From a Swiss perspective, the slalom in Kitzbühel is one of missed opportunities. Tanguy Nef (7th) and Daniel Yule (11th) were less than three and four tenths off the top three respectively.
Although he was ultimately further away from a podium place, Daniel Yule was more annoyed than his team-mate. Because he lost too much speed on the final section of the second run, which is rather flat and leads over a crest, the two-time Kitzbühel winner (2020 and 2023) missed out on what could have been his fifth podium finish on the Ganslernhang.
Too little confidence
The skier from Valais, who was third at the last intermediate time measurement, was the slowest of all 27 classified skiers in the last twelve seconds. He lost no less than half a second on Noël. His deficit at the finish to the now four-time season winner from France: 0.58 seconds. "The second run was very good. I went full throttle for a long time. But then I didn't dare enough on the last transition. Frustrating, a lot more would have been possible," said Yule.
Something similar had already happened to him in Kitzbühel in 2024. He also lost up to five tenths on the fastest skiers in the final section and missed out on victory as a result. But he still managed to finish on the podium in third place. In the end, only two tenths separated him from the German winner Linus Strasser.

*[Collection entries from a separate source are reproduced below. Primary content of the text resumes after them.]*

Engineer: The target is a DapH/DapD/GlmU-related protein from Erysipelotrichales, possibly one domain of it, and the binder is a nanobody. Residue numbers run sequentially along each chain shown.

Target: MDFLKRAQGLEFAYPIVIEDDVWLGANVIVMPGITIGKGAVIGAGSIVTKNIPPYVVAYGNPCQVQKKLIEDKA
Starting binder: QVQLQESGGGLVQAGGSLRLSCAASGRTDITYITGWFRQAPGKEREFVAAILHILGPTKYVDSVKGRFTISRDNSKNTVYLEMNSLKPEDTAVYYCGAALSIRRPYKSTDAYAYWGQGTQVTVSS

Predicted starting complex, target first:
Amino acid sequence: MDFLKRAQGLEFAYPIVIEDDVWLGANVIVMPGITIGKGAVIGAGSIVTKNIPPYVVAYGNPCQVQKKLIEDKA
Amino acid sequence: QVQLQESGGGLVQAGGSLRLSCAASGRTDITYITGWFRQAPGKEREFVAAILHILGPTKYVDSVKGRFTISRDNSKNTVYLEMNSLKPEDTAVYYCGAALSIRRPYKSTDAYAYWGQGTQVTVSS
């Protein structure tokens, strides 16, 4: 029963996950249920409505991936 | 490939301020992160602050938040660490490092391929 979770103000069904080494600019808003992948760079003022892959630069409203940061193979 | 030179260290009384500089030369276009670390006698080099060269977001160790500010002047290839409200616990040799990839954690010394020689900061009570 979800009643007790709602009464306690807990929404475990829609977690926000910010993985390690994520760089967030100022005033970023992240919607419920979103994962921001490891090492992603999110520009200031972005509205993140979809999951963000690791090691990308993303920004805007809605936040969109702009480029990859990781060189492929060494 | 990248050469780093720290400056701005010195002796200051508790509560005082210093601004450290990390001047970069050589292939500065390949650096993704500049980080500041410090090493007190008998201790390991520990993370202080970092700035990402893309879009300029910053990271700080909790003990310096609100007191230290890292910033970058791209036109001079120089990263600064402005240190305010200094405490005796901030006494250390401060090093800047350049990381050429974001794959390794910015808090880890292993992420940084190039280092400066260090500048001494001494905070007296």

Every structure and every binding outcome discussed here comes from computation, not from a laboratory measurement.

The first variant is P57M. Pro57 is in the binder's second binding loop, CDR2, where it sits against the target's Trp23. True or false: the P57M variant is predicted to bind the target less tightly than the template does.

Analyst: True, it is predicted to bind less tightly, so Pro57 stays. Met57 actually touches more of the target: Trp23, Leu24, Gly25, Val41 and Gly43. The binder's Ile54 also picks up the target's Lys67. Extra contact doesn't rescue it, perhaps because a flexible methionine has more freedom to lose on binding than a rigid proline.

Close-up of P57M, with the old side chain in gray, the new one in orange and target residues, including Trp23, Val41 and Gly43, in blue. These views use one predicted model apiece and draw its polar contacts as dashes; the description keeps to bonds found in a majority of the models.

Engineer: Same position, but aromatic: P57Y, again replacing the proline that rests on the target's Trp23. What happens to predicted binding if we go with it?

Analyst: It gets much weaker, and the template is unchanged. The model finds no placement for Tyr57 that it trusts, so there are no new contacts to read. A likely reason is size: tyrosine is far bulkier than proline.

Nef makes his debut in Kitzbühel
Tanguy Nef, for his part, spoke of a "good performance", although he lost two positions in the second run. The man from Geneva was satisfied because he managed a controlled run to the finish. For him, this is absolutely not a matter of course in Kitzbühel, "because I've never won points here before". In five previous World Cup starts on the Ganslernhang, he had been eliminated five times.
This winter, the 28-year-old has achieved remarkable consistency. He scored seven times in eight slaloms and finished in the top eight four times. A week ago in Wengen, he finished fourth, his best ever position. Now in Kitzbühel, he was just 25 hundredths short of his first career podium finish and only 44 hundredths short of victory.
Marc Rochat was the third best Swiss (20th). With 23rd place, Ramon Zenhäusern achieved his second-best result of the season after the slalom opener in Levi in mid-November, where he finished 20th.